Souad Elhaddad

Personal information
- Born: 10 March 2001 (age 25)

Sport
- Sport: Athletics
- Event: Middle-distance running

Achievements and titles
- Personal bests: 800m: 1:58.51 (2026) 1500m: 4:16.00 (2026)

Medal record
Women's athletics
Representing Morocco
African Championships
| Bronze medal – third place | 2026 Accra | 1500 m |
Mediterranean Games
| Silver medal – second place | 2026 Taranto | 1500 m |
| Bronze medal – third place | 2026 Taranto | 800 m |

= Souad Elhaddad =

Moroccan middle-distance runner (born 2001)

Souad Elhaddad (born 10 March 2001) is a Moroccan middle-distance runner. She was the bronze medalist over 1500 metres at the 2026 African Championships.

==Biography==
In May 2023, Elhaddad set a personal best for the 800 metres competing at the 2023 Meeting International Mohammed VI d'Athlétisme de Rabat, placing third in the women’s national race. This came a week after she had completed a victorious double in the 800 m and 1500 metres races at the Moroccan University Championships.

In August 2025, she placed fourth in 2:01.97 in the women’s 800 metres at the Internationales Nordthüringer Leichtathletikmeeting in Germany. The following month, she was named in the Morocco team for the 2025 World Championships.

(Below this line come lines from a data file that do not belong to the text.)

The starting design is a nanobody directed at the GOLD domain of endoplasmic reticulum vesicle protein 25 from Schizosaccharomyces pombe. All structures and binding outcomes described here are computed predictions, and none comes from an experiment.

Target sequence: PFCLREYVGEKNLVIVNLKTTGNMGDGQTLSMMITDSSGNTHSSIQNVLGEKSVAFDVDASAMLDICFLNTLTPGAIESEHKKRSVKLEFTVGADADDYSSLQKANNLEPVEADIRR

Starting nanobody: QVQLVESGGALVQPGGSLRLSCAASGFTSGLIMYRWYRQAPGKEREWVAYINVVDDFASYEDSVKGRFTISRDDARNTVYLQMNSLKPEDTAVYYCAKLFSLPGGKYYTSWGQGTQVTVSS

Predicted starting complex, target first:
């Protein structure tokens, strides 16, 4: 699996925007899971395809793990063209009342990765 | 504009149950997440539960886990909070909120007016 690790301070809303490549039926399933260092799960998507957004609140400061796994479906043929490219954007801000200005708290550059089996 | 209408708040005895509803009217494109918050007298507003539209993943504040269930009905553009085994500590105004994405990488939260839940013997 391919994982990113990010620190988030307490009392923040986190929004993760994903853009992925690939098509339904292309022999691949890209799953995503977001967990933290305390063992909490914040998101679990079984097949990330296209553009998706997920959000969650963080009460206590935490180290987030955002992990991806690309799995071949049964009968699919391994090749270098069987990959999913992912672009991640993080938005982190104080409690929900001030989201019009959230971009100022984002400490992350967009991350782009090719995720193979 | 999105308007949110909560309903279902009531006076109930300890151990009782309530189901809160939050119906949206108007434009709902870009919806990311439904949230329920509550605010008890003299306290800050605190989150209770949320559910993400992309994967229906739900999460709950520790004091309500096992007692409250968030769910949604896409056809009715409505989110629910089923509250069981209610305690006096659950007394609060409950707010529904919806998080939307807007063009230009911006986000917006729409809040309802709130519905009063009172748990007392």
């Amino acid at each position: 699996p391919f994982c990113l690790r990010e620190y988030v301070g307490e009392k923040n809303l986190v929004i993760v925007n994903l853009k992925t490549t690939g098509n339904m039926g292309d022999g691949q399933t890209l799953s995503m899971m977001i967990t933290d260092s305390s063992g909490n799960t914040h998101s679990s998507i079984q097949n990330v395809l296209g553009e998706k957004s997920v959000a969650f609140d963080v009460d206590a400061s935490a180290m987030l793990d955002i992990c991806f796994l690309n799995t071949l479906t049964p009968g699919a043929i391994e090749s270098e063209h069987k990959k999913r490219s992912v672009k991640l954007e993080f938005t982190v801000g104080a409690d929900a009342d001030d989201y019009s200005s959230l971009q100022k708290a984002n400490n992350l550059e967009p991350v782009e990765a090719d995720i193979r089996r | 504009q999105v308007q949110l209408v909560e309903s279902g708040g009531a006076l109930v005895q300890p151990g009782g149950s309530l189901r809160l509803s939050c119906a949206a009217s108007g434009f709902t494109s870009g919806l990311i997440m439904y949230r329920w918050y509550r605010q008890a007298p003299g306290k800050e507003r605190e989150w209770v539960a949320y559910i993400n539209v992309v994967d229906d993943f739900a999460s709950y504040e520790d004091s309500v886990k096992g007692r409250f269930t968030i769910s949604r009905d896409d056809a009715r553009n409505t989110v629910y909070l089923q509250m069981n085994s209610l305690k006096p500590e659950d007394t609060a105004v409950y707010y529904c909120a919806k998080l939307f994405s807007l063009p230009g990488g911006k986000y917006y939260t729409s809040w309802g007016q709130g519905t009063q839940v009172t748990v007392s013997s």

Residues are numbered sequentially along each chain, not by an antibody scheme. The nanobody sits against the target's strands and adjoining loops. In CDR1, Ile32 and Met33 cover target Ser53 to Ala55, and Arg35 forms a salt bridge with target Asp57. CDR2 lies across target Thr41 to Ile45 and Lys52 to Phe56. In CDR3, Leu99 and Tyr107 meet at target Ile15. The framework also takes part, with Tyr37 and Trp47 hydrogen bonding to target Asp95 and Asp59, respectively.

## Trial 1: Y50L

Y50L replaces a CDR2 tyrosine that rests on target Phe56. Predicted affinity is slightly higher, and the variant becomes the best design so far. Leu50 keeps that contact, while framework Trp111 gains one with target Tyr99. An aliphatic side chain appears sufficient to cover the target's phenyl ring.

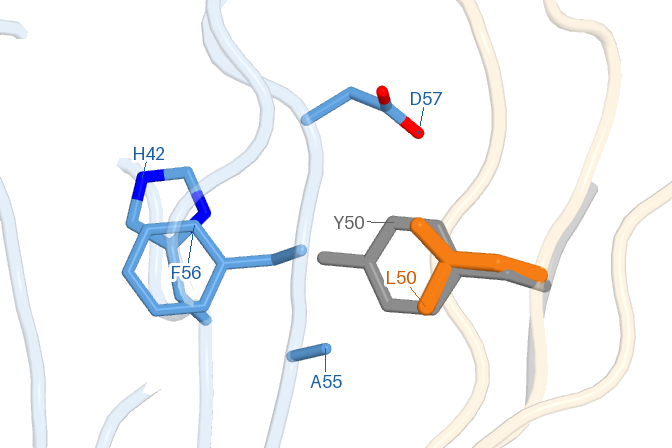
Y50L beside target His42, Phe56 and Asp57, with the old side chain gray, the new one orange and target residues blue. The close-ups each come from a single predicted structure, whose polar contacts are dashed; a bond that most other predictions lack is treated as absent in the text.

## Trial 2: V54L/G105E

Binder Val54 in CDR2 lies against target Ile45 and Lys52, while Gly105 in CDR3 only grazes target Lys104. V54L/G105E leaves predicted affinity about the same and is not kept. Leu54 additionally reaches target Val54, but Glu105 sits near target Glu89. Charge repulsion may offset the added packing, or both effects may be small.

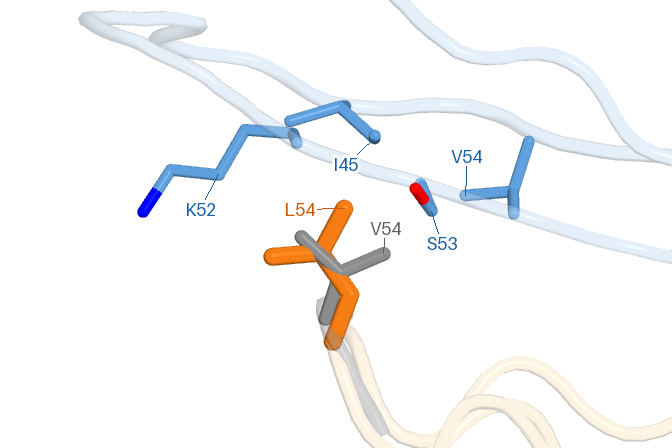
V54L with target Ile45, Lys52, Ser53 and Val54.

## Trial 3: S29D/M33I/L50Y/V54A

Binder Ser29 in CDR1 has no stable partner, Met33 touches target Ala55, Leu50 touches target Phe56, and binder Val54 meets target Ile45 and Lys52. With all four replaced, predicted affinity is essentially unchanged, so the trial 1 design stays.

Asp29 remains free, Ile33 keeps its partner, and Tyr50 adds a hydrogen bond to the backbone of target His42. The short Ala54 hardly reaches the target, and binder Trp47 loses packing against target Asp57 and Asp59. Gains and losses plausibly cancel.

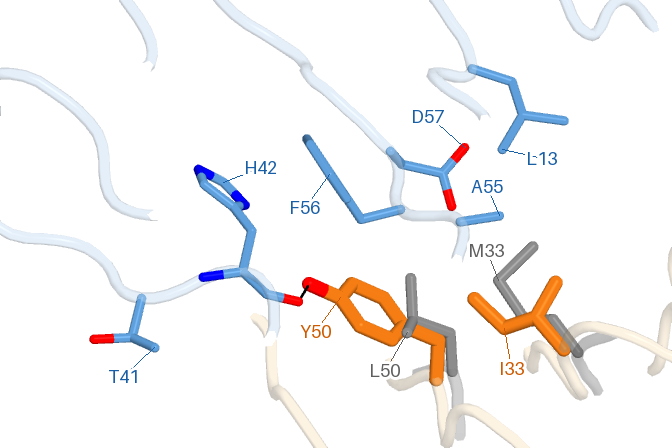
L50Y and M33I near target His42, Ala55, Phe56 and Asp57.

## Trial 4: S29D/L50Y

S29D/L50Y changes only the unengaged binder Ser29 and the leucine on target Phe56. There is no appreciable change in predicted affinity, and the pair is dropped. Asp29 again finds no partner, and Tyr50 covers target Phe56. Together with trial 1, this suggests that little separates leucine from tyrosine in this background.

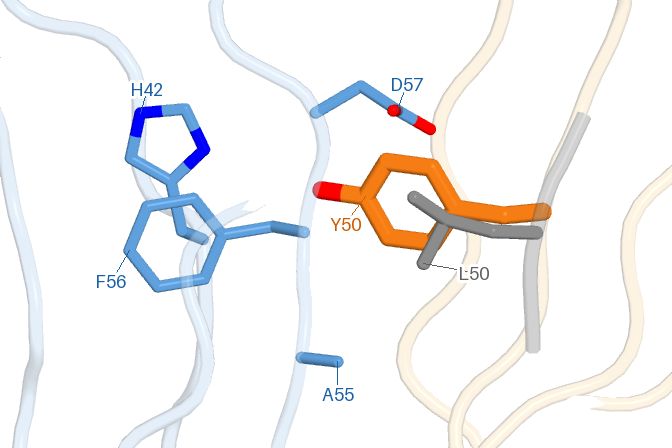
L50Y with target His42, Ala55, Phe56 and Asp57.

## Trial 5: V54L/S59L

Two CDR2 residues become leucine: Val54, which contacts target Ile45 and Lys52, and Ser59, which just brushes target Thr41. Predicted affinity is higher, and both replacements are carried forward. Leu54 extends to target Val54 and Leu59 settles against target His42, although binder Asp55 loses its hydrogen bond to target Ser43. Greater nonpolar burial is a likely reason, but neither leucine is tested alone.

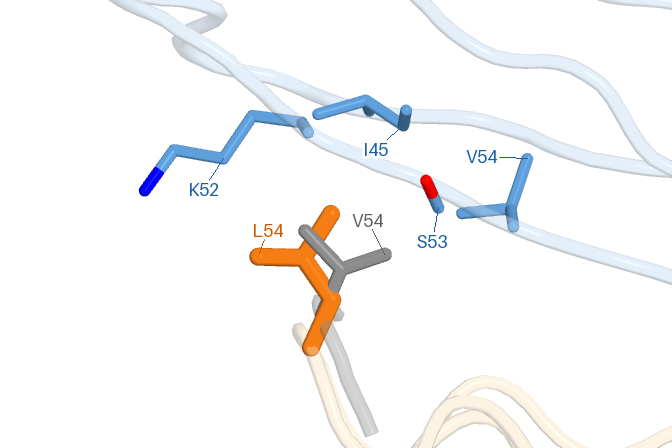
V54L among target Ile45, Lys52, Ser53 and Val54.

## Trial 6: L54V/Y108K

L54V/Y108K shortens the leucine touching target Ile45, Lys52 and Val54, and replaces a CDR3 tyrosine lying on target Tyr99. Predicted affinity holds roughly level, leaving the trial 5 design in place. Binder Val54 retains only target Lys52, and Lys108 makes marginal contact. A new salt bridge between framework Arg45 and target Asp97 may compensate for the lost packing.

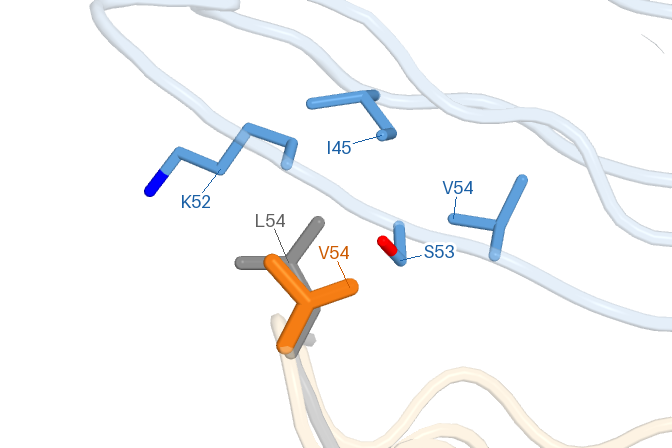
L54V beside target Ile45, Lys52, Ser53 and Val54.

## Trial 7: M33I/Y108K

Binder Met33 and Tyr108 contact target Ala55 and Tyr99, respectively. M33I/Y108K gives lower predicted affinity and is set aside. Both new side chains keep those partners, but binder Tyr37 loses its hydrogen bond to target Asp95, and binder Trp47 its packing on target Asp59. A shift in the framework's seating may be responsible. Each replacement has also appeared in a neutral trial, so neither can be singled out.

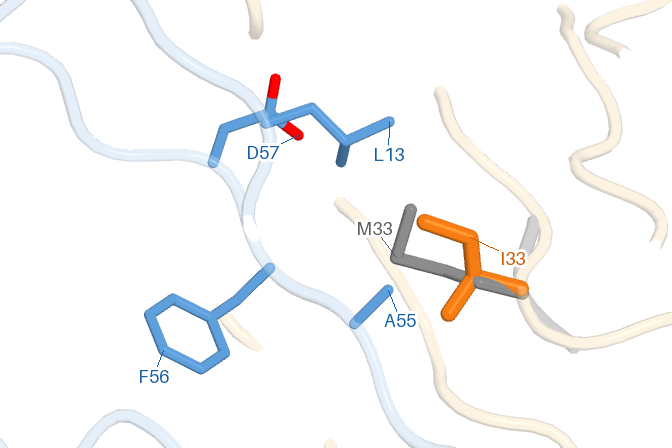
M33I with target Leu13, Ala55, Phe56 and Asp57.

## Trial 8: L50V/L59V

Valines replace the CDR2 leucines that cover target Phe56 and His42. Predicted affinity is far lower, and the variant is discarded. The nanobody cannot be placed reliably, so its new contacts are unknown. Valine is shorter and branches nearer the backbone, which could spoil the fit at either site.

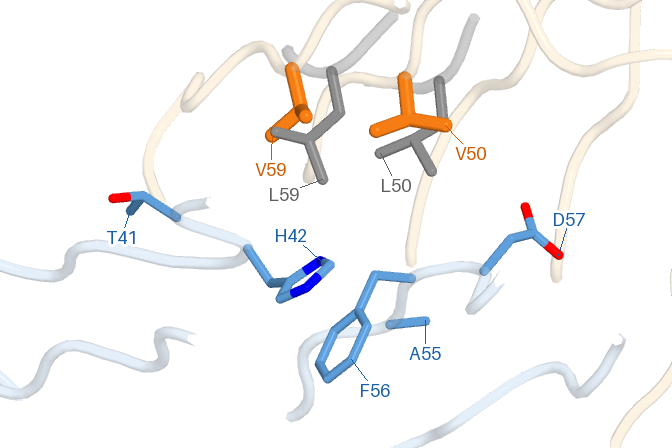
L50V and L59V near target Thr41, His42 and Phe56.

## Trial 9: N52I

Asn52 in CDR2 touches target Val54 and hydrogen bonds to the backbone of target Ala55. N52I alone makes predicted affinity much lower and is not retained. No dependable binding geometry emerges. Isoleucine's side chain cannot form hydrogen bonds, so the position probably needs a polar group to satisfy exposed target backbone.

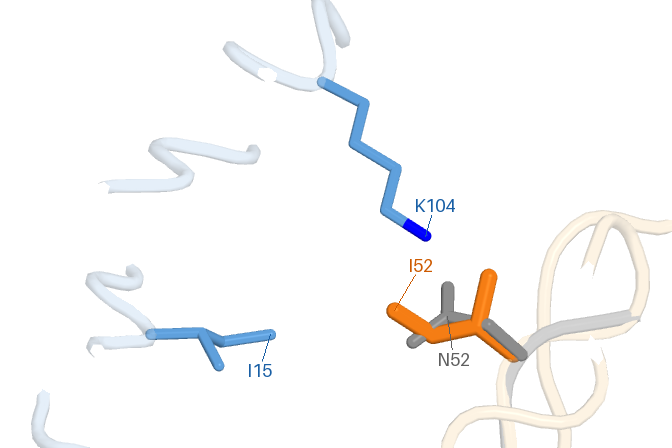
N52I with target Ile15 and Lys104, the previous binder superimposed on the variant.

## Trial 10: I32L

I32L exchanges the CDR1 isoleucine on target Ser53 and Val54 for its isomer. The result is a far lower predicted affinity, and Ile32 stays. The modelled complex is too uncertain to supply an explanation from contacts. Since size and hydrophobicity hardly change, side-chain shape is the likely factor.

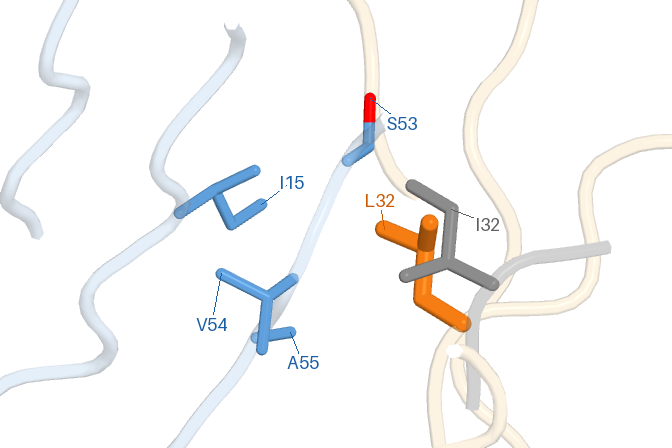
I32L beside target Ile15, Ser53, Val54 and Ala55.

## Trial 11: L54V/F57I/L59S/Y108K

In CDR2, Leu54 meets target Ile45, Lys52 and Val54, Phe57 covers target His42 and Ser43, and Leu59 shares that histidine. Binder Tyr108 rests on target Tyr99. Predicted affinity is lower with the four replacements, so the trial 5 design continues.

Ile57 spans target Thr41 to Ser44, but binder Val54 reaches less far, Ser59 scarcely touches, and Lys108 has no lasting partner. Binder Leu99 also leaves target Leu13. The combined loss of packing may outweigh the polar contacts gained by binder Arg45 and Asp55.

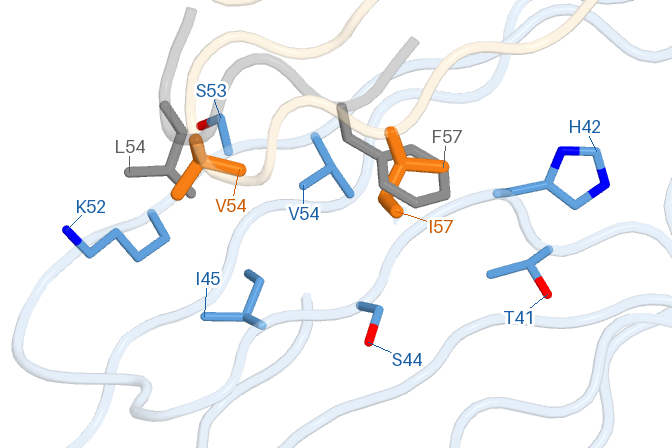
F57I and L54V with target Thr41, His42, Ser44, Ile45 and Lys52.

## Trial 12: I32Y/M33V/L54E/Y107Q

Elhaddad was the bronze medalist over 1500 metres at the 2026 African Championships in Accra, Ghana, finishing behind Karabo More and Vivian Chebet Kiprotich in extremely wet conditions in May 2026, running 4:16.00. She also placed fourth in the women's 800 metres at the championships. Later that month, she ran a personal best 1:58.51 with a top-ten finish in the 800 metres in the 2026 Diamond League meeting in Rabat.